After locating the line with "Introducing V86W is" in the entries below, output it and each following line up to and including the line with "The R11Y variant", exactly and without pictures.
══════════
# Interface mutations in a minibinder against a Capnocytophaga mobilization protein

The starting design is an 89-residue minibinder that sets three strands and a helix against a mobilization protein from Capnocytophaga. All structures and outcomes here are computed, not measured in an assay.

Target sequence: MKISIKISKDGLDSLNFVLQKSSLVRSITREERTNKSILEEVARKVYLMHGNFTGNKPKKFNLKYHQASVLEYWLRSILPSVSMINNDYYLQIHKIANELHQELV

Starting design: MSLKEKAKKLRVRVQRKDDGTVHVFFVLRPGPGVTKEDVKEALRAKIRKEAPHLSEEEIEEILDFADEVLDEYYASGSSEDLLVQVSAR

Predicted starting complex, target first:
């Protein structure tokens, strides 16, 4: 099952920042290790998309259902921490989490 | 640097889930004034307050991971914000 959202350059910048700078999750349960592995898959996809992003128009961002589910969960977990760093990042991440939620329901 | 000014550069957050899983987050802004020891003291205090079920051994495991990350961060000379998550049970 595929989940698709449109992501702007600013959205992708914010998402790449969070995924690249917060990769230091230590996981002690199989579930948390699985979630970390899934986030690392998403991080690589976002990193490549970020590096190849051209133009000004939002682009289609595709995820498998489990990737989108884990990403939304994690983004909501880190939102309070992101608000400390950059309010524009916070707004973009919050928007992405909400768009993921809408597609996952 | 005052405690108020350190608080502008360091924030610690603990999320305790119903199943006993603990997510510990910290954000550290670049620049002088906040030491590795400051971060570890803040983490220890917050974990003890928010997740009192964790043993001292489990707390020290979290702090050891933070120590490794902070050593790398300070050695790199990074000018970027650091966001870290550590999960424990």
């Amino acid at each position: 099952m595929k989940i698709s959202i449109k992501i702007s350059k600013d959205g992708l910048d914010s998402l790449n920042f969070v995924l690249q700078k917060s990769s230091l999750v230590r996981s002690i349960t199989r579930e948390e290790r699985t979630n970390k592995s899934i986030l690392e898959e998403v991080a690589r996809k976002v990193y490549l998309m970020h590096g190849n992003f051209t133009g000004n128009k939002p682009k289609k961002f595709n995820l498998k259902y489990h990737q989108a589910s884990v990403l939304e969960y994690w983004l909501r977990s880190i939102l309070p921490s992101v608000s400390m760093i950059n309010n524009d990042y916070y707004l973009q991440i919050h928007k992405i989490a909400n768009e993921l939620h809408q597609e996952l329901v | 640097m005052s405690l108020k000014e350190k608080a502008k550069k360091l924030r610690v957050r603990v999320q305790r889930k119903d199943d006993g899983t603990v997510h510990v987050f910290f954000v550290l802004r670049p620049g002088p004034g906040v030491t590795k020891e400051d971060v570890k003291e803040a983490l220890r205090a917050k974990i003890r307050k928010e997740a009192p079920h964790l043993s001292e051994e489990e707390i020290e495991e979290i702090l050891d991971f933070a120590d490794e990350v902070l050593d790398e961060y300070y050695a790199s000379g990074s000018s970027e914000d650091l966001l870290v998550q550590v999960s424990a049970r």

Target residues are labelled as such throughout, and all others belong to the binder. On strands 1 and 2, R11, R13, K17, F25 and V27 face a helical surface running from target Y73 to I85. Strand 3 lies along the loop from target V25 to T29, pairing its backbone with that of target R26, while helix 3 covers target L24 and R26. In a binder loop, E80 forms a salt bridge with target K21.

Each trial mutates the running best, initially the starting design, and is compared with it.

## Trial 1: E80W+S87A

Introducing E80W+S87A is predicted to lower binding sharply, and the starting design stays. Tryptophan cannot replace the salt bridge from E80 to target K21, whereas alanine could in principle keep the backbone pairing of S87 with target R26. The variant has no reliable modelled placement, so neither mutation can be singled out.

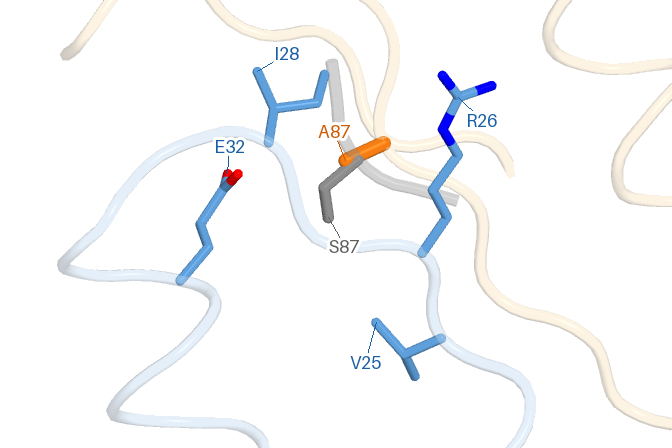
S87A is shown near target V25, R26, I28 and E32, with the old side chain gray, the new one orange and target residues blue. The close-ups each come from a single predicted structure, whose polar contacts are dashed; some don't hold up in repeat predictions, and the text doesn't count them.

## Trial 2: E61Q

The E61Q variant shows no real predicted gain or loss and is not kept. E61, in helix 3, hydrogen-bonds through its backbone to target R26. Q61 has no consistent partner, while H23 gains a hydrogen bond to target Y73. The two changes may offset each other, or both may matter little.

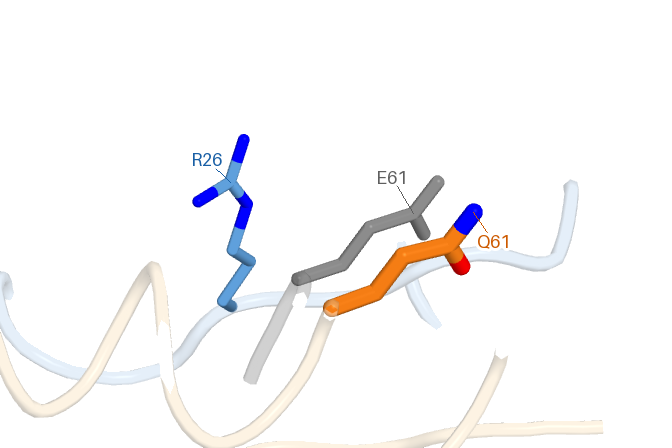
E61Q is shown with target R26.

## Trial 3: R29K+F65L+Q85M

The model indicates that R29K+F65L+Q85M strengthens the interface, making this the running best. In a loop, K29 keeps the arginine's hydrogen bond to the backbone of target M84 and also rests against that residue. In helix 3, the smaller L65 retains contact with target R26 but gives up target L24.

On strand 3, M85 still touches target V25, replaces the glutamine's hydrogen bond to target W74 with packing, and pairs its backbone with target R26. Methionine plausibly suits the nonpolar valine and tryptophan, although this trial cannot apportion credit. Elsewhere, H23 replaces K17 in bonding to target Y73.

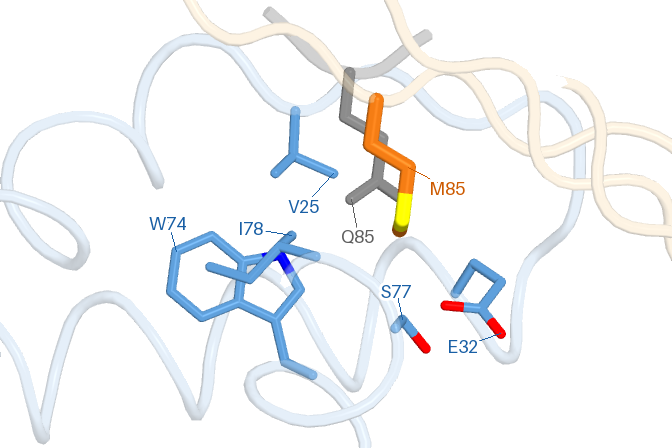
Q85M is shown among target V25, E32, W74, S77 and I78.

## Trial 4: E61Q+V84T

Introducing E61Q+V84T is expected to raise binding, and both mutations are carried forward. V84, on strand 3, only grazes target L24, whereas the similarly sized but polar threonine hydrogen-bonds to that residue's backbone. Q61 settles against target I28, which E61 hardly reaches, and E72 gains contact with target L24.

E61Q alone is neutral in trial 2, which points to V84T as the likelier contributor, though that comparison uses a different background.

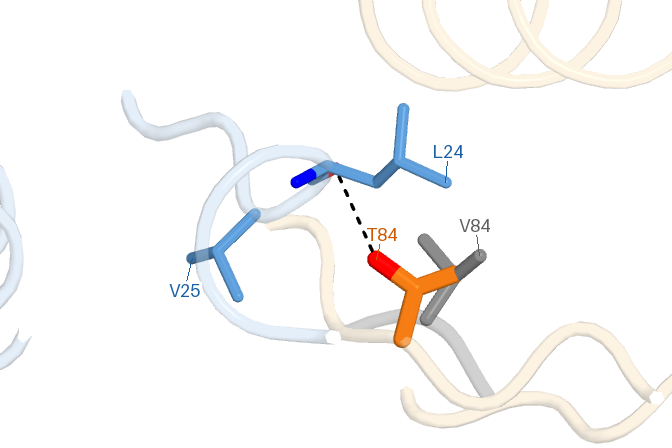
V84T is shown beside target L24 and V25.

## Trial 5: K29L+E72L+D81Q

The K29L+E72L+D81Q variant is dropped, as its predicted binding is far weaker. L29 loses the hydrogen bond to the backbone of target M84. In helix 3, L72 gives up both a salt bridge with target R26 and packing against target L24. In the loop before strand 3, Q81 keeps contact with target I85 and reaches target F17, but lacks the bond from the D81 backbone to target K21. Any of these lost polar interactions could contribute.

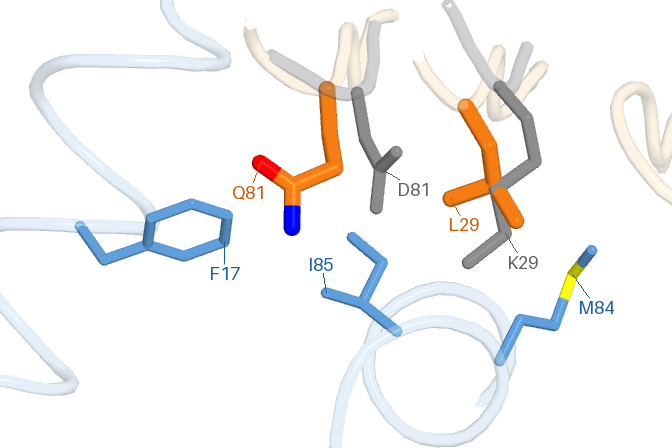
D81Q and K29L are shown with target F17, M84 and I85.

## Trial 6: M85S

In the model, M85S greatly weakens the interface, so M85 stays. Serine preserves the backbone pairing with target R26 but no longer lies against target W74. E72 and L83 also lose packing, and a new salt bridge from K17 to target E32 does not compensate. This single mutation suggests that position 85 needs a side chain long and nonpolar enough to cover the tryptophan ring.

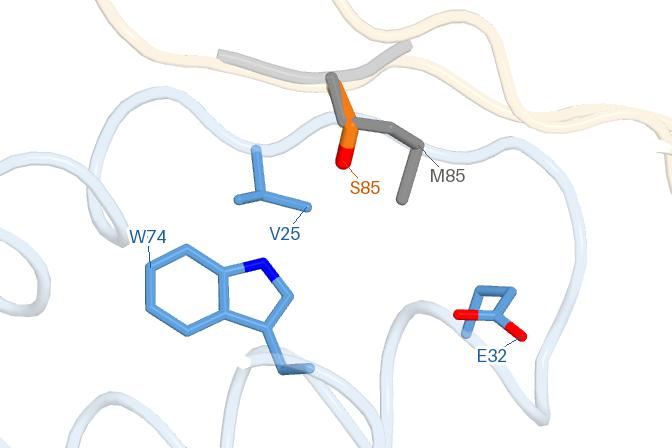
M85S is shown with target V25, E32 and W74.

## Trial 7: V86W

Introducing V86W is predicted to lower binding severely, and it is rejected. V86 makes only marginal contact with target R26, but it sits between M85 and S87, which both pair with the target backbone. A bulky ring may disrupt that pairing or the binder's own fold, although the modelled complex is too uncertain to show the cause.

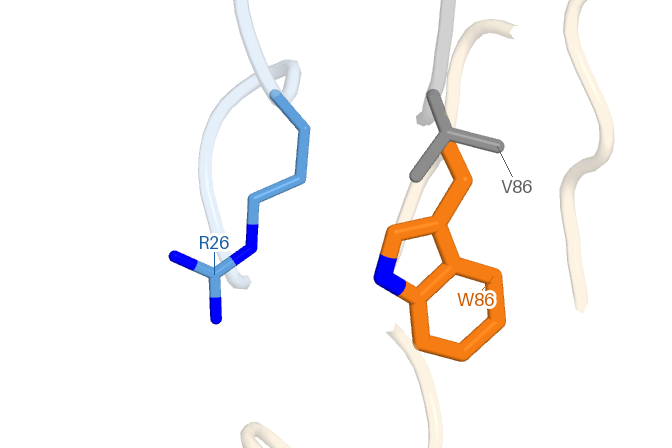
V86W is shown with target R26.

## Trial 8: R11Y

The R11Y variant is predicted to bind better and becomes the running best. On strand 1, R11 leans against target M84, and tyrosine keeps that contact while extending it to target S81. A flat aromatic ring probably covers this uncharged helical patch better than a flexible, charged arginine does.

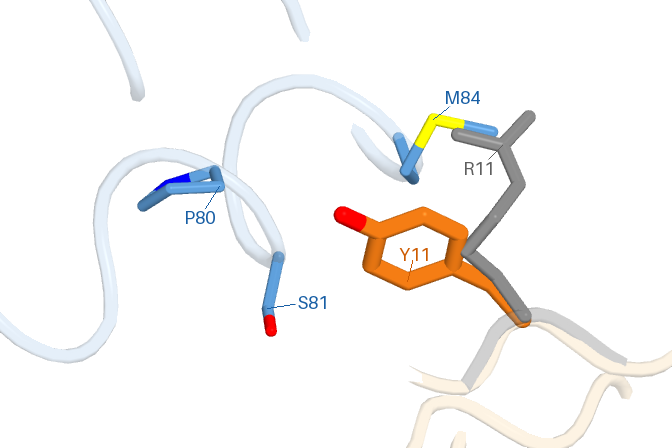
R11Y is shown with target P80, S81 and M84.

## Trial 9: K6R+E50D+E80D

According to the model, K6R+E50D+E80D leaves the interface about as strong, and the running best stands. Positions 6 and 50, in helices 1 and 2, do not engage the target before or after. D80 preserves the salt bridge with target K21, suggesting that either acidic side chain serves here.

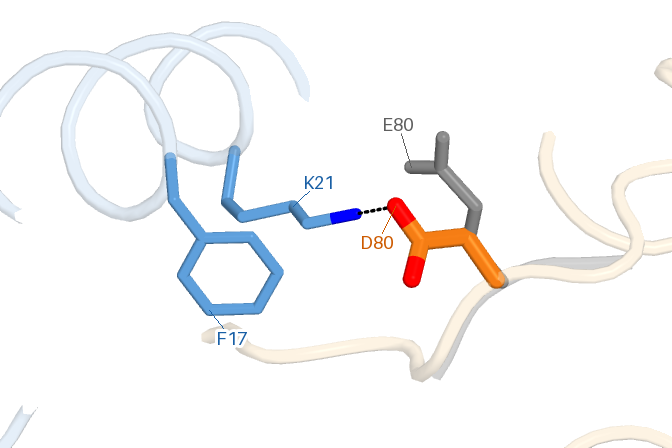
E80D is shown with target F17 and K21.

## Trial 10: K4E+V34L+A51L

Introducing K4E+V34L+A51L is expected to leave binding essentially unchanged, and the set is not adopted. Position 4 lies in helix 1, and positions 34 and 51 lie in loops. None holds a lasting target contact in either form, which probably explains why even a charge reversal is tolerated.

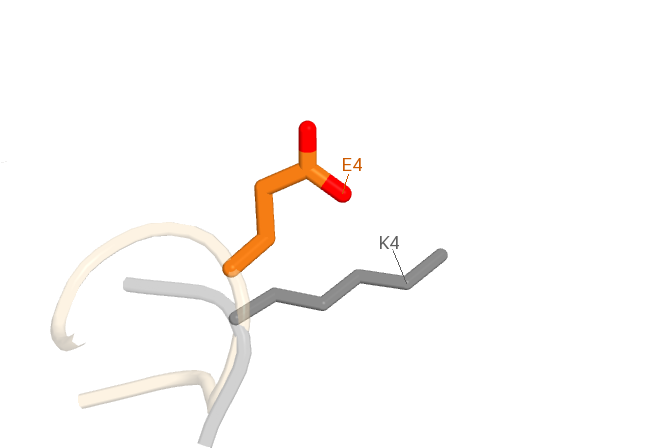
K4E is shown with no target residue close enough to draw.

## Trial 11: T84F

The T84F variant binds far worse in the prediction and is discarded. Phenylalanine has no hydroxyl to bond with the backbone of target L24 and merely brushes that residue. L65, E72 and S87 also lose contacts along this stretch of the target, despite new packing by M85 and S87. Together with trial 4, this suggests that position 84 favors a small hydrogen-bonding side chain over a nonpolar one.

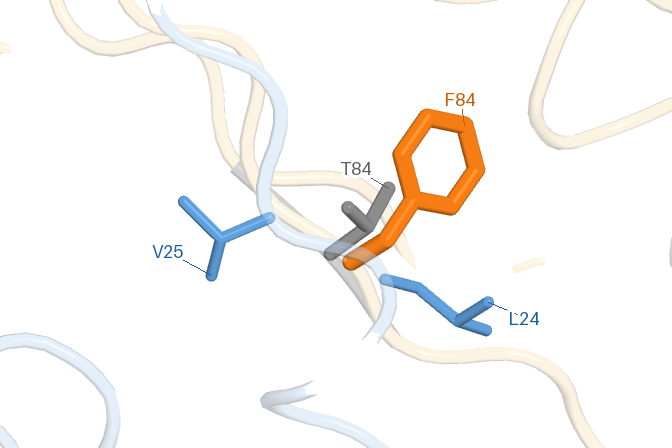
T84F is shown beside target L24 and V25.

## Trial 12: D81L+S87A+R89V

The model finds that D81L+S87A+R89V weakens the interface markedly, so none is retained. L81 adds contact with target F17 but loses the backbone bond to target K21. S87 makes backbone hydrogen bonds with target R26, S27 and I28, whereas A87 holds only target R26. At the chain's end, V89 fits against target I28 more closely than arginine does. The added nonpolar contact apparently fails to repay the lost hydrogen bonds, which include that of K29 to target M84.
══════════
* **ANSWER SECTION**
Introducing V86W is predicted to lower binding severely, and it is rejected. V86 makes only marginal contact with target R26, but it sits between M85 and S87, which both pair with the target backbone. A bulky ring may disrupt that pairing or the binder's own fold, although the modelled complex is too uncertain to show the cause.

V86W is shown with target R26.

## Trial 8: R11Y

The R11Y variant is predicted to bind better and becomes the running best. On strand 1, R11 leans against target M84, and tyrosine keeps that contact while extending it to target S81. A flat aromatic ring probably covers this uncharged helical patch better than a flexible, charged arginine does.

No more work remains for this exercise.